> [Problem statement]:
Below are the records. How many of their lines contain "packing"? Give only the number.

> [Recorded data]:
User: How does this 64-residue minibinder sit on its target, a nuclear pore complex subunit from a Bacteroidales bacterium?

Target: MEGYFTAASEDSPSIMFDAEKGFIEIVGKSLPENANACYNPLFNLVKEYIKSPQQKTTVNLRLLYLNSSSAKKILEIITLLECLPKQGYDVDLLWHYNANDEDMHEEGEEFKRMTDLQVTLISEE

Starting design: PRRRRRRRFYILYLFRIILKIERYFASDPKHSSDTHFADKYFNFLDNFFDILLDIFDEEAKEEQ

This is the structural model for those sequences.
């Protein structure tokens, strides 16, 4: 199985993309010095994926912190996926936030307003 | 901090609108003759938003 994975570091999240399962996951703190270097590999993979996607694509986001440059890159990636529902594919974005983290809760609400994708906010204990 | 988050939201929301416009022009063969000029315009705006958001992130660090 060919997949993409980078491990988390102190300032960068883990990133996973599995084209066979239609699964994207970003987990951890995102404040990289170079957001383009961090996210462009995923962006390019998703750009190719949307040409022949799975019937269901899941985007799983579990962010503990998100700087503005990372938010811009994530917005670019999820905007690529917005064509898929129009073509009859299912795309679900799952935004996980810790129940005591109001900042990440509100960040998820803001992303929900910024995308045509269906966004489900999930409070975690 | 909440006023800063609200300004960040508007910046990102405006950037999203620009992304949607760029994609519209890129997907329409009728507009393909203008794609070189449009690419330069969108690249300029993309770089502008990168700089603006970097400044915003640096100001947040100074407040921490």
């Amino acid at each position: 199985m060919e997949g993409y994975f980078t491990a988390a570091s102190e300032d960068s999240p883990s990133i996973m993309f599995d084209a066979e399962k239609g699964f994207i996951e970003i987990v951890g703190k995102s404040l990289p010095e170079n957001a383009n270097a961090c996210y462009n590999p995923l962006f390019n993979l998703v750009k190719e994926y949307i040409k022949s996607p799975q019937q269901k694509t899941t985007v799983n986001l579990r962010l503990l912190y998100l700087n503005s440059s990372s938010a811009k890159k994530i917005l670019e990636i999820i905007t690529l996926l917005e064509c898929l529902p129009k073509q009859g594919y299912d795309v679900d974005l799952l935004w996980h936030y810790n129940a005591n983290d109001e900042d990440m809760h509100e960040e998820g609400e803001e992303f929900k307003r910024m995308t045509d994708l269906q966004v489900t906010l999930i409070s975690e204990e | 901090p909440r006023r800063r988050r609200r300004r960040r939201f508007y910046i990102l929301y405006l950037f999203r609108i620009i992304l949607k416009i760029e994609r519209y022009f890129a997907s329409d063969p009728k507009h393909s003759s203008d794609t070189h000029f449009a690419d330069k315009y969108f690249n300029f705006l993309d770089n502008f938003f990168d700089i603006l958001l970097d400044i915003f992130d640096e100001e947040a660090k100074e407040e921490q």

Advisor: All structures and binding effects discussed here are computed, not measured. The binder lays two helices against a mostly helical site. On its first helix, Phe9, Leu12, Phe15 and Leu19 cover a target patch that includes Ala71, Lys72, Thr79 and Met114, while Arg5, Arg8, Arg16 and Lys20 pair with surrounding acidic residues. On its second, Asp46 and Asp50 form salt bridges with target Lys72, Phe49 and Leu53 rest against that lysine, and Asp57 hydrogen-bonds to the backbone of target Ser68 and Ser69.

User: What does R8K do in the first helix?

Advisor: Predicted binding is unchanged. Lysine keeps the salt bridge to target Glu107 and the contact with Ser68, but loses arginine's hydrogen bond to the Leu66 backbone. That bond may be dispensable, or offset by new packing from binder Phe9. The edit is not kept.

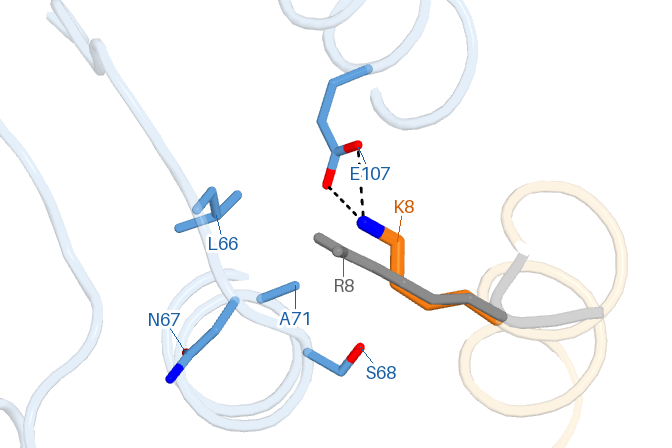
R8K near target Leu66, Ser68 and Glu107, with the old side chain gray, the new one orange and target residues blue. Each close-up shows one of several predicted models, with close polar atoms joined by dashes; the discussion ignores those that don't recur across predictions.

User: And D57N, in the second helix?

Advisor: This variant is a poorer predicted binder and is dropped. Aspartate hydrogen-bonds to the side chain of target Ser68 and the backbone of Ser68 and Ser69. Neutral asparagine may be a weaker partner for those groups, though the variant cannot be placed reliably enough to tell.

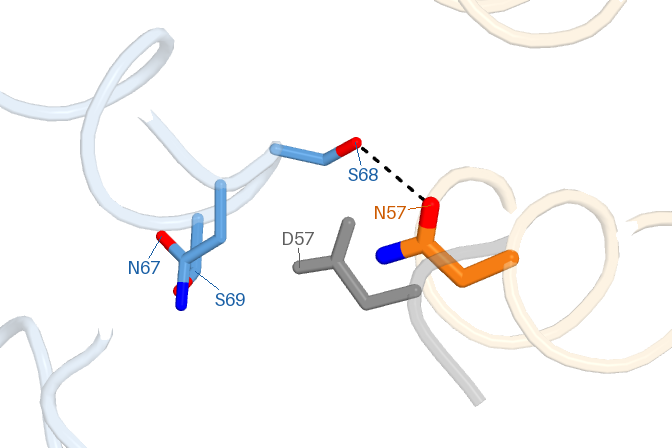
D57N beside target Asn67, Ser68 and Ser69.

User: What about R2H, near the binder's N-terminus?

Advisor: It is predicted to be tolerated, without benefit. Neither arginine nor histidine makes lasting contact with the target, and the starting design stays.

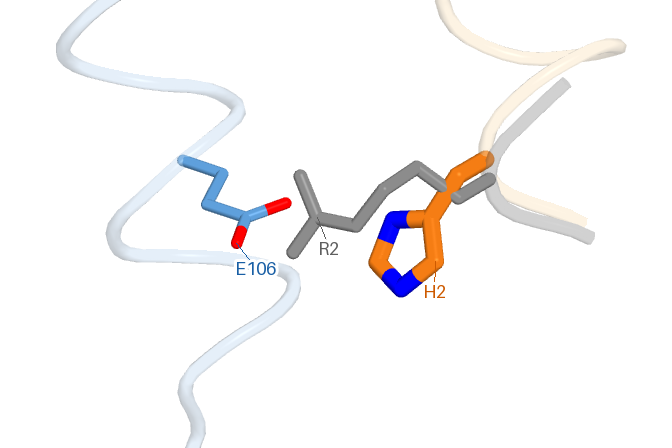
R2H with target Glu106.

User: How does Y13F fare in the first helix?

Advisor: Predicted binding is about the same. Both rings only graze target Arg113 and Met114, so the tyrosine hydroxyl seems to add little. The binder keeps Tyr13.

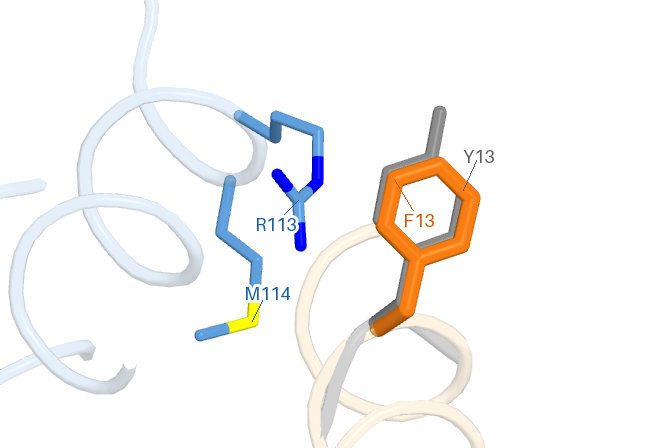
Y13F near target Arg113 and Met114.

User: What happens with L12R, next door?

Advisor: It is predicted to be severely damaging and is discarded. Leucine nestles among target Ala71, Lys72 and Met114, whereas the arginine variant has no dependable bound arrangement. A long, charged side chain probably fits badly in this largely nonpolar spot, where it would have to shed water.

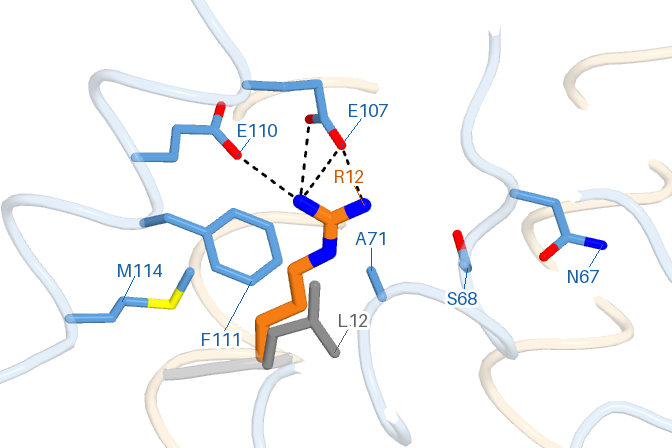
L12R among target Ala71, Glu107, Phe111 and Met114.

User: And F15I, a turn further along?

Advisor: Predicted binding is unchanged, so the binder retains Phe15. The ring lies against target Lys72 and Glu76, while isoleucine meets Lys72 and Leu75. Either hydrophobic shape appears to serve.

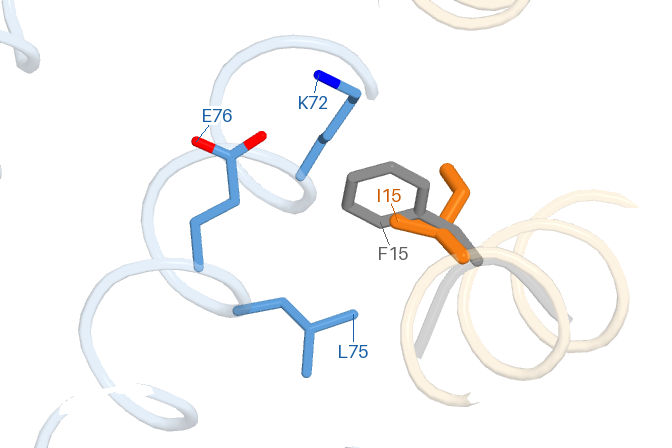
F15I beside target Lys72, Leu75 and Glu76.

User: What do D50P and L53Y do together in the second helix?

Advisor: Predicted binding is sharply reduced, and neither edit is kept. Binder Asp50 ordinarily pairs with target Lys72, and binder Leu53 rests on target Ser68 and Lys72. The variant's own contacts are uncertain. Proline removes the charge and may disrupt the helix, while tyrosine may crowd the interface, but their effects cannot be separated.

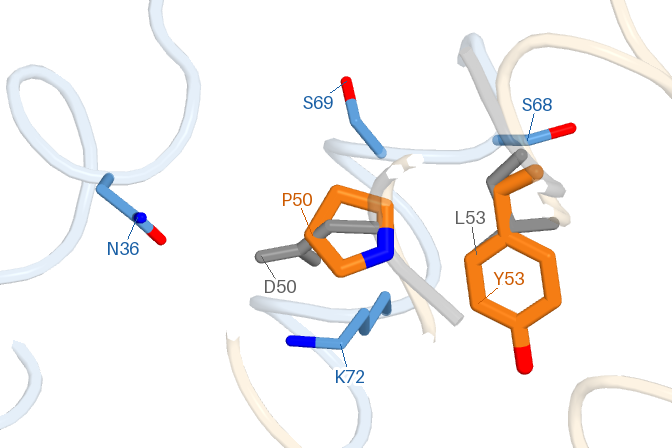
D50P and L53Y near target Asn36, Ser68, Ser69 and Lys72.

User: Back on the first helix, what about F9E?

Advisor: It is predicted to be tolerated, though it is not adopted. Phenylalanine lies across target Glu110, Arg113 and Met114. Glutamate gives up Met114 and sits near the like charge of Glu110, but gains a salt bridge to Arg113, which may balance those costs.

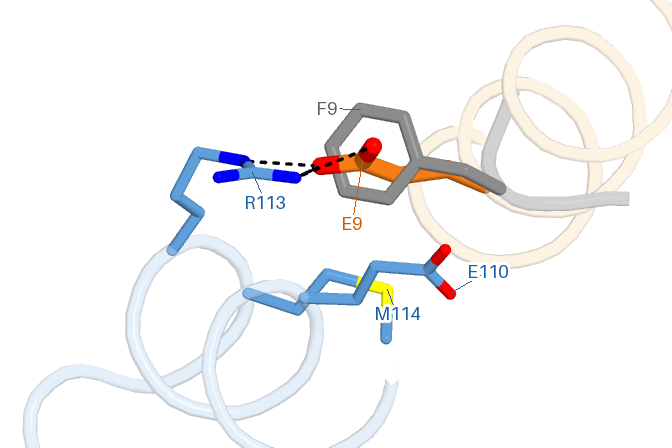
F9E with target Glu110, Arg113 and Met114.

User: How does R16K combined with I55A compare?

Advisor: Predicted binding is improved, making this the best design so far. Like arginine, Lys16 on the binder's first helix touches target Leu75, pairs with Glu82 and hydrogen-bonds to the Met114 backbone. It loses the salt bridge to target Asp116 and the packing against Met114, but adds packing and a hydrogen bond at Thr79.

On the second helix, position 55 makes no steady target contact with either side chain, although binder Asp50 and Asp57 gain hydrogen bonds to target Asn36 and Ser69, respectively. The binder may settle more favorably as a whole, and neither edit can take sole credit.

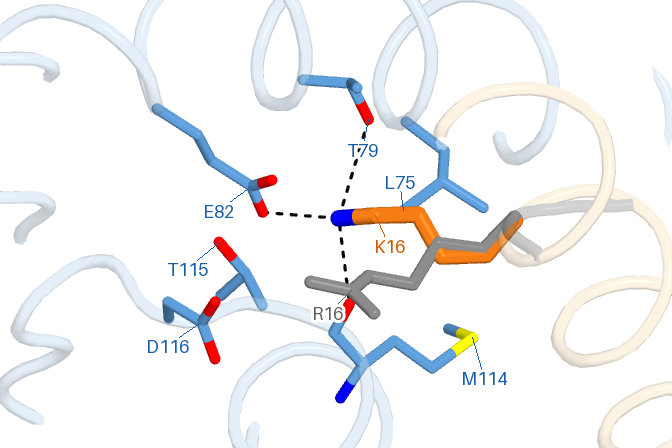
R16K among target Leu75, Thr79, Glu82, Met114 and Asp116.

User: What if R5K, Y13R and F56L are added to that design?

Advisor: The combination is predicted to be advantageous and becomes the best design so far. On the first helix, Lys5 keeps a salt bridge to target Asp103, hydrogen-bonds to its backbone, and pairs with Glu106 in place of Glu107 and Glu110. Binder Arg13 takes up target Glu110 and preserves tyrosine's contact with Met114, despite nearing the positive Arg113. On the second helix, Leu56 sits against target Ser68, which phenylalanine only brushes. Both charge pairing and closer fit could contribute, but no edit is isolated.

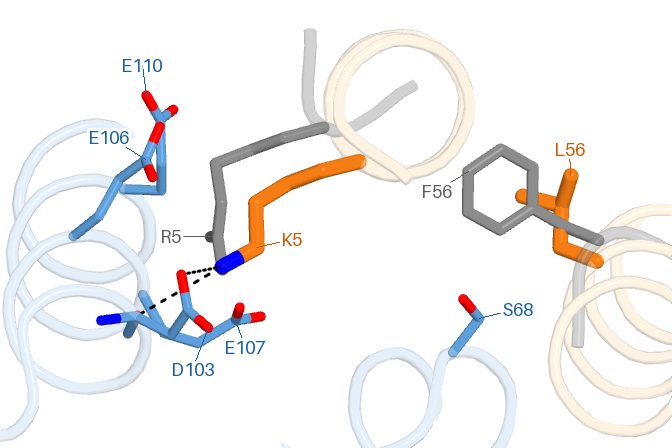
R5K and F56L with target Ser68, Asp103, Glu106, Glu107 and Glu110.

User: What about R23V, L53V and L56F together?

> [Task answer]:
2